From an Article by Julie Grant, StateImpact PA, May 4, 2018
As the shale gas industry has moved west to Ohio, people there are concerned about the impact that new well pads, pipelines, compressor stations and diesel truck traffic are having on the environment and the quality of life in their rural communities. What can they learn from what has happened in southwestern Pennsylvania?
After forty years, Kerri and Jeff Bond are moving from their small farm in Seneca Lake, Ohio. The rural hillsides have changed in recent years. The trees in their yard started to lose foliage and die last year. Their sheep, chickens and cats died, and their dogs developed tumors. The Bonds, themselves, say their family has developed ongoing rashes.
“We’ve never had any of this before, ever,” Kerri Bond says. “And we’ve lived area our whole lives. We wanted to retire here. We can’t. We’ve got to move.”
LISTEN: “Gearing Up for Frack Fight, Ohio Residents Turn to PA Experts”
The Bonds blame the gas development that’s been building up all around them – numerous well pads, and the Crum Compressor Station sits about a quarter mile over the ridge from their farm. The night time sky lights up orange the compressor station is vented. Then, there’s all the diesel trucks creating traffic problems and emitting pollution. “My community has been inundated with drilling and fracking, and waste,” she says.
Many people in the Bond’s community support the fracking industry because of the jobs and money it’s brought. So, she says she’s not popular when she complains about the drilling activity that lights up the hillside next to her house after the sun goes down.
“No one ever knows what’s going on out there,” she says. “It’s constant. My house shakes. It’s like trying to sleep next to a jet engine out there, every night.”
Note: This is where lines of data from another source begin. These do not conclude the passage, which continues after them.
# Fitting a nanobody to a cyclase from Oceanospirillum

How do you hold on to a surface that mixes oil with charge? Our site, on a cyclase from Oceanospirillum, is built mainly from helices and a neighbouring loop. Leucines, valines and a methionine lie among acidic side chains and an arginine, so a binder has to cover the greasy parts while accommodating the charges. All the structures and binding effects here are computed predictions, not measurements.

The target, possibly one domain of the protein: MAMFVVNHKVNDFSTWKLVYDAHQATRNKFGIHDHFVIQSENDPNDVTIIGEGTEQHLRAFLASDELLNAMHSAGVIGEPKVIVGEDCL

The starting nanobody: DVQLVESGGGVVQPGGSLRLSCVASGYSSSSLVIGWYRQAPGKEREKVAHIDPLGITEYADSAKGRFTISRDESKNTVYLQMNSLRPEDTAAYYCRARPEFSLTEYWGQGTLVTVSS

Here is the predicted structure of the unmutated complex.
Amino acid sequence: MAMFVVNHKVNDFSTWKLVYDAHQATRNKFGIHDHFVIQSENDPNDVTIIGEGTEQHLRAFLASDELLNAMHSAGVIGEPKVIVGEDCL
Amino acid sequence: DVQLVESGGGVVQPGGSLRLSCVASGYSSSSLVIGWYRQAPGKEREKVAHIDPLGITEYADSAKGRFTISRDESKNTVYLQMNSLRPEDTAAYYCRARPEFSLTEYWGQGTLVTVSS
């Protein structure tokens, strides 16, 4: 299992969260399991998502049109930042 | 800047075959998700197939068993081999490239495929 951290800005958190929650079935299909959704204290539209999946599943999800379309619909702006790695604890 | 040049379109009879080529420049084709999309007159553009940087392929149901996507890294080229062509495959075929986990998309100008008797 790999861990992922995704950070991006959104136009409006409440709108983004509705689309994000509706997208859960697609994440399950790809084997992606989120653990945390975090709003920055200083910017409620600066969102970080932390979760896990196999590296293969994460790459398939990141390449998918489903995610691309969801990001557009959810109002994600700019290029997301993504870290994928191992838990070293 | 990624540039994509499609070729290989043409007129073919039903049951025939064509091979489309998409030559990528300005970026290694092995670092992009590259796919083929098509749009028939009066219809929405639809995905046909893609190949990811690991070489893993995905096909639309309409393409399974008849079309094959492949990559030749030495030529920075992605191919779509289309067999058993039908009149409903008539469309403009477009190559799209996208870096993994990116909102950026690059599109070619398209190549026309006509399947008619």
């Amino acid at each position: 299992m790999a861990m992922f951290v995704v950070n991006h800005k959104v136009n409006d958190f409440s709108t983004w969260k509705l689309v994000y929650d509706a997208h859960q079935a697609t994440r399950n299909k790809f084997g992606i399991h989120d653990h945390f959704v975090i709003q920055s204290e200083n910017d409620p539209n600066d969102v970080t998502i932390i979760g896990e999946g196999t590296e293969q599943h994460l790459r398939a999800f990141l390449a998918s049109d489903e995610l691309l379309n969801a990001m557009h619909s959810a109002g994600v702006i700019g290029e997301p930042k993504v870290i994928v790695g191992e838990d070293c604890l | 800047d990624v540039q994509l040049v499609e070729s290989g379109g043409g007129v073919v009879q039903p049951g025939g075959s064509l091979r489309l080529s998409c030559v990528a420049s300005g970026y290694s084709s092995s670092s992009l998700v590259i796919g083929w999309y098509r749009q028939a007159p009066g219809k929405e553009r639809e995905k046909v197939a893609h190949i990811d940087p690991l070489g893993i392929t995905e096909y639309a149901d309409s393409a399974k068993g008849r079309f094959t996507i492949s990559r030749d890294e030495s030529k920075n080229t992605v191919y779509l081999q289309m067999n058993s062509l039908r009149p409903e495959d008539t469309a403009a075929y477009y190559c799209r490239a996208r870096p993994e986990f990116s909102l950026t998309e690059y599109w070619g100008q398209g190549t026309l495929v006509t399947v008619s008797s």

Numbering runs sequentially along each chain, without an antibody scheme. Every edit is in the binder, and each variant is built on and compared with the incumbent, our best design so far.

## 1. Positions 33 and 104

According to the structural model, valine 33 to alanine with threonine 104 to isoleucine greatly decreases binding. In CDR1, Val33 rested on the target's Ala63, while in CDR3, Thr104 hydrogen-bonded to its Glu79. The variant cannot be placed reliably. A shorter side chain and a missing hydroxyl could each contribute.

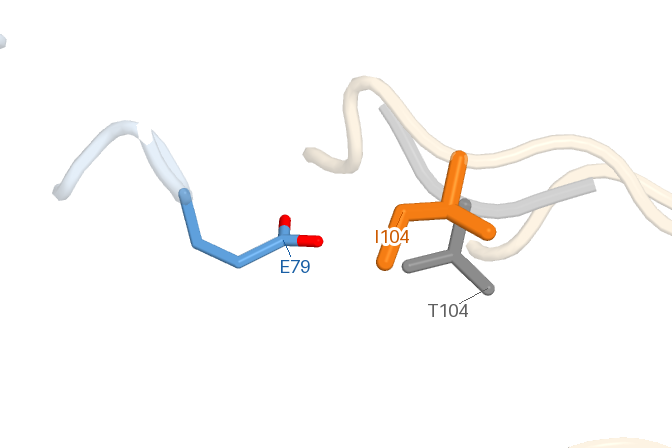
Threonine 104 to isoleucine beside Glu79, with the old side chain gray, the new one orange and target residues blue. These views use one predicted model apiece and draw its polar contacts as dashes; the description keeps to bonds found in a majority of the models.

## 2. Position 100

Jeff Bond took a photo after being woken up in the middle of the night by the fracking operation just beyond his farm. The glow in the background is from the Crum Compressor Station which sits about 2500 feet from the Bond family farm.
“TOGETHER WE CAN STAND STRONG”
Bond was one of about forty people who gathered recently at Salt Fork State Park in eastern Ohio for a meeting organized and funded by the Freshwater Accountability Project. It was an opportunity for residents to voice their concerns, and to hear from experts about the environmental, legal, and health issues of fracking.
Environmental activist Teresa Mills says people like Bond aren’t getting assistance from Ohio officials. “The industry has everything locked down,” she says. “So people feel helpless.”
This feeling of helplessness is why Mills helped organize this community meeting.